Air entrapment is regarded as one of the factors responsible for tablet fracture during the manufacturing process, especially for formulations with low air permeability. However, there is a little information on entrapped air induced fracture during tablet manufacturing in the literature. In the current study, a combined experimental and numerical investigation was performed to model tablet fracture induced by an entrapped air pocket. For the experimental study, microcrystalline cellulose (MCC) and mixtures of MCC and paracetamol at various mass fractions were considered. To simulate the deformation behaviour of an entrapped air pocket, a rubber ball was placed in the powder bed at a specified position (i.e. in the centre of ¼ of the initial powder height away from the bottom punch). The powder bed is then compressed at various maximum compression loads.  The produced tablets were examined using X-ray Micro-Computed Tomography (XMCT), in order to identify the occurrence and patterns of internal cracks and fracture surfaces.
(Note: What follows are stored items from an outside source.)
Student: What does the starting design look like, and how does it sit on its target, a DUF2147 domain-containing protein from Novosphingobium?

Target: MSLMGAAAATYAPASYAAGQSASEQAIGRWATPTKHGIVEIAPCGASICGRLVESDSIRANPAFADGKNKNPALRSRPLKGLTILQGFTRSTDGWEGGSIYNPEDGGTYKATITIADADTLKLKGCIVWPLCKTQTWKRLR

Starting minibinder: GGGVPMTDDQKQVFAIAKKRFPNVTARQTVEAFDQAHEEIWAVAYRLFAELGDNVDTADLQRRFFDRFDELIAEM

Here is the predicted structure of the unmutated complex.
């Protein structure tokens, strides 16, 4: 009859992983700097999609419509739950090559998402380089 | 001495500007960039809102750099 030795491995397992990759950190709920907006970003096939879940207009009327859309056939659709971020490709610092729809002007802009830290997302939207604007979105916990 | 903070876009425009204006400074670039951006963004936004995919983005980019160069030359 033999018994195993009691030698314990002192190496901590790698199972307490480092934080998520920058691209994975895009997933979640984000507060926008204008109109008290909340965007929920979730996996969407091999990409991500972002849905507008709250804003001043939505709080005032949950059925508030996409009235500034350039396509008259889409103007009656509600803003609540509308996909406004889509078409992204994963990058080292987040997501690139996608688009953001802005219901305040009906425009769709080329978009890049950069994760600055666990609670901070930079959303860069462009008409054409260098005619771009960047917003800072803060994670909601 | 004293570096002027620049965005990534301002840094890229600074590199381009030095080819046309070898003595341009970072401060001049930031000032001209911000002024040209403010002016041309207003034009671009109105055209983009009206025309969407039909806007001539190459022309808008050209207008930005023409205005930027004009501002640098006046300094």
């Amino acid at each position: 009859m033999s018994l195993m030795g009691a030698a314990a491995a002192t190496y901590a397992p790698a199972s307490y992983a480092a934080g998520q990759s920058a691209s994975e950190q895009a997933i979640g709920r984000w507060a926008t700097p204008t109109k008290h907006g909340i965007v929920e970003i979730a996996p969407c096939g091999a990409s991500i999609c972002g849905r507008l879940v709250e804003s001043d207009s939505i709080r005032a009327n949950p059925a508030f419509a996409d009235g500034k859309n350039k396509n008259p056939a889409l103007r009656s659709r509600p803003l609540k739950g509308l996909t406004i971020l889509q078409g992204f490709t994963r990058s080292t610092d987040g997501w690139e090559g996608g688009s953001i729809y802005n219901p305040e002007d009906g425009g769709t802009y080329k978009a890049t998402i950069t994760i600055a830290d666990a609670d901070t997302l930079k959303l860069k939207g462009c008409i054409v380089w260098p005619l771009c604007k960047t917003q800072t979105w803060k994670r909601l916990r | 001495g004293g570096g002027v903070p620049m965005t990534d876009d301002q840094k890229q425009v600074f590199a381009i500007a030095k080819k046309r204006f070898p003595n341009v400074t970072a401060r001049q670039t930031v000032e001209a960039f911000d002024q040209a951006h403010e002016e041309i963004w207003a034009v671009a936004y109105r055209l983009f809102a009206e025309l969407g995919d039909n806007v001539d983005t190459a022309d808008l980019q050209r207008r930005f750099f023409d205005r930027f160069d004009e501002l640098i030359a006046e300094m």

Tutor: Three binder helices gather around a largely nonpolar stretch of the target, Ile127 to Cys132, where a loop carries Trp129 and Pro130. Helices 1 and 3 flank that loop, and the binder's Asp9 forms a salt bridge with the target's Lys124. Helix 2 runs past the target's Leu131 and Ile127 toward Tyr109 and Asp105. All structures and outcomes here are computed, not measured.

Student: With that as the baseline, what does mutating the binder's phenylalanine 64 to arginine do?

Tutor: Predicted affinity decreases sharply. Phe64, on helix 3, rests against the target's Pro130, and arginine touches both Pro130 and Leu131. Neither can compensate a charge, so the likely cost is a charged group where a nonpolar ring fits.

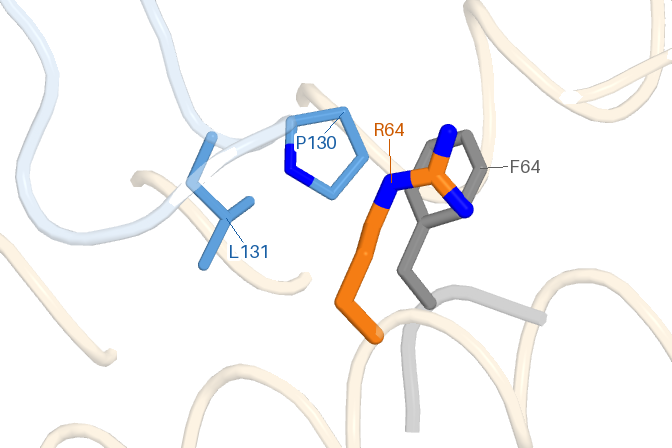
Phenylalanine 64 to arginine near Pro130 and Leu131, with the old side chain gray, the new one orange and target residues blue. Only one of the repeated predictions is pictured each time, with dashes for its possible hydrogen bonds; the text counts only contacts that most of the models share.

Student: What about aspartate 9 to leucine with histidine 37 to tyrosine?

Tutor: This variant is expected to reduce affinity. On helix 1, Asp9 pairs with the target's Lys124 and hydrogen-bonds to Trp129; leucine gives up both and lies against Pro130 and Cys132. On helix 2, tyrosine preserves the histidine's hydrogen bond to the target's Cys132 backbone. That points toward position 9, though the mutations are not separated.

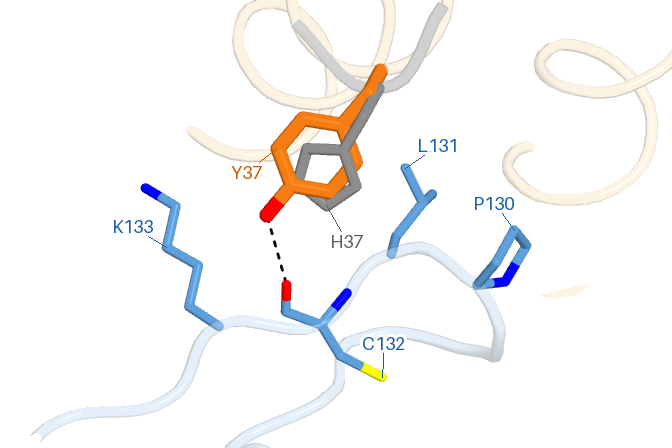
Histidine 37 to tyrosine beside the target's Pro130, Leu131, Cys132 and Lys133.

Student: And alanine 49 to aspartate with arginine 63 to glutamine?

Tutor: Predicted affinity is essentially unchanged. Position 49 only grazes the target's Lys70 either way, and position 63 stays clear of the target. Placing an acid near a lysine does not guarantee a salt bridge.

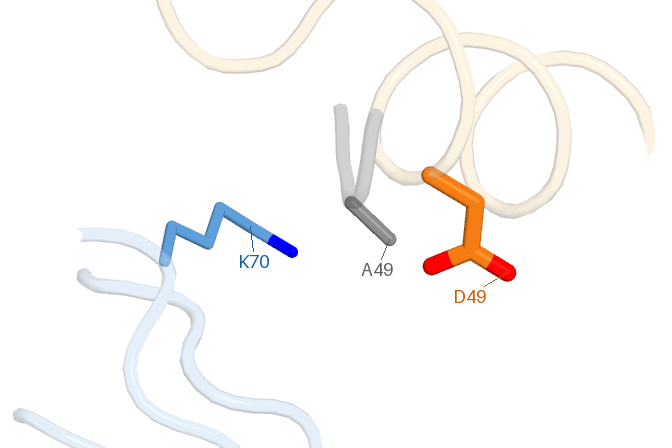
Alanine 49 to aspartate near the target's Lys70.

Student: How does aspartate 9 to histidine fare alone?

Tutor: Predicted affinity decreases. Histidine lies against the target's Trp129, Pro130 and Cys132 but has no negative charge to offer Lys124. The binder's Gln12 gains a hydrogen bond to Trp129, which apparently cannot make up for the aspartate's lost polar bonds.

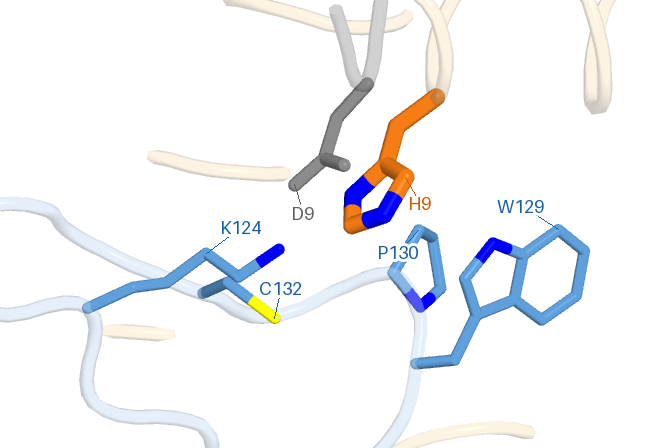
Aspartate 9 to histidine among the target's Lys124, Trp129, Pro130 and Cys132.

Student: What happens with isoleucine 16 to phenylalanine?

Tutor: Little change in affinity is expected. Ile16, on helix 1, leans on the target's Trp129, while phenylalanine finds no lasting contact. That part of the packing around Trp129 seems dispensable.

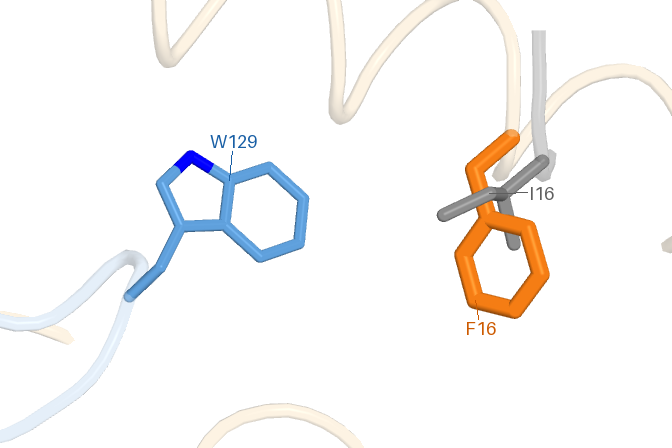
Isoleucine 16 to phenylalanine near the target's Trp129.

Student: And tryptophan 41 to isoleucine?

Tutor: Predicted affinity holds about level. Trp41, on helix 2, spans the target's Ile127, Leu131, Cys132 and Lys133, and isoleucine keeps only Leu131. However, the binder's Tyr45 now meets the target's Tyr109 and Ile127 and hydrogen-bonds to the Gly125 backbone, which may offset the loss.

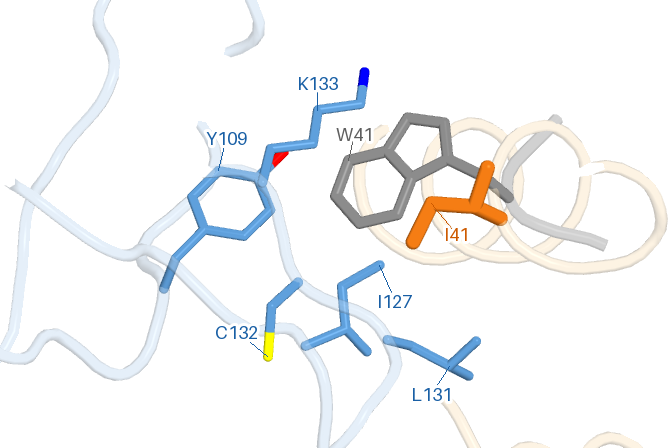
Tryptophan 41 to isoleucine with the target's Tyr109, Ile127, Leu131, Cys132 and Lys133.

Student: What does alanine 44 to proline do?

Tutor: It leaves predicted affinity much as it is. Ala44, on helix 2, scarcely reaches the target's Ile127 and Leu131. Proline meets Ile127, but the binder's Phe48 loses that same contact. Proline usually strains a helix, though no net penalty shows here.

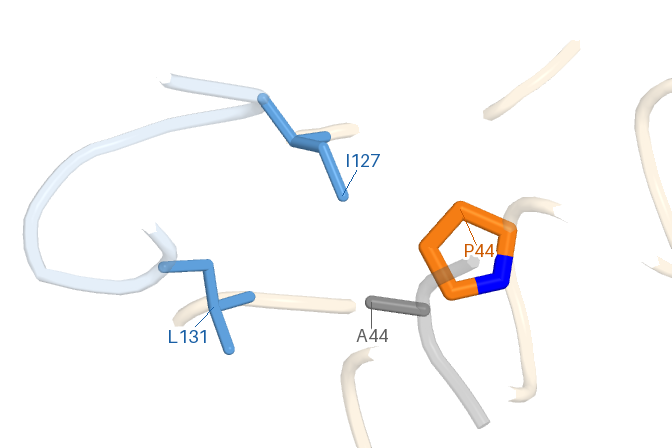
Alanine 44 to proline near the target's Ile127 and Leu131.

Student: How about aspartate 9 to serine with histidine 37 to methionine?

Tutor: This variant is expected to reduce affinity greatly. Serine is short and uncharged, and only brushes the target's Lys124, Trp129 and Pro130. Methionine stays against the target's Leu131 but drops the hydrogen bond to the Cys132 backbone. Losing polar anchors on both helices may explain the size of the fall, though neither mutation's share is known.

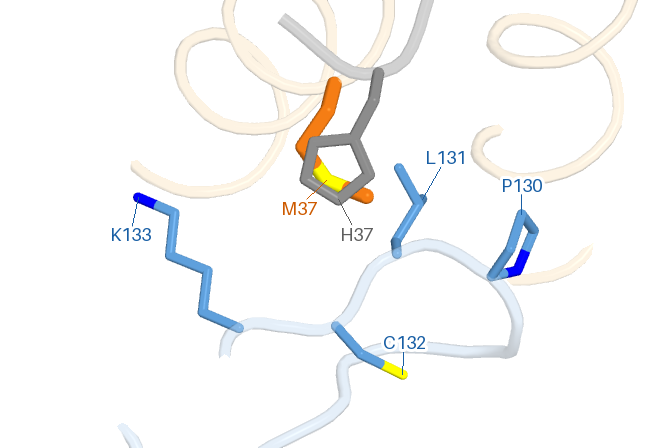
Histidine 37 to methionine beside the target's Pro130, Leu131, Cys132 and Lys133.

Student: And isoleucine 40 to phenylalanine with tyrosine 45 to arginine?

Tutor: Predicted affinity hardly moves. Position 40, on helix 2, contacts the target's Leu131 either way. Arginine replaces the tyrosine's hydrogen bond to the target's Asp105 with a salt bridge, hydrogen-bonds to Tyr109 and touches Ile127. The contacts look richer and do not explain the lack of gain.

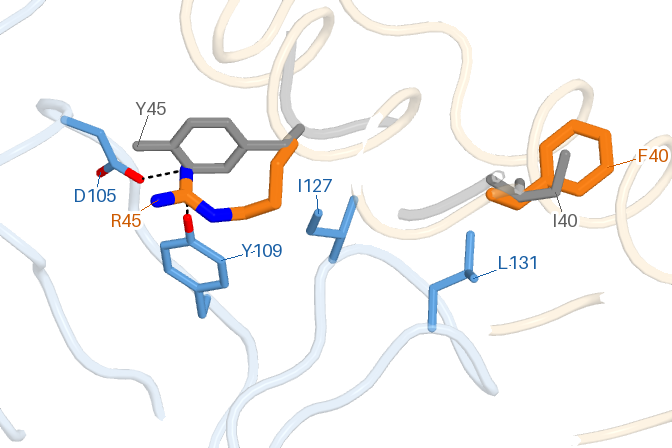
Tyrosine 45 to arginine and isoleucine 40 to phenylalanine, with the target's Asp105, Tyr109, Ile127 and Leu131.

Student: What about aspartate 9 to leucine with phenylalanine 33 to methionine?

Finite element modelling was also performed to provide a mechanistic analysis of the compaction behaviour of powders with an entrapped air pocket.  It was found that the entrapped air pockets can rupture compressed tablets and the fracture patterns observed experimentally are consistent with the localized effective stress during unloading. It was also noticed that the fracture tendency increases as the maximum compression pressure decreases and as the apparent tensile strength decreases. Furthermore, the fracture tendency dramatically increases when the entrapped air pocket is located closer to the tablet surface.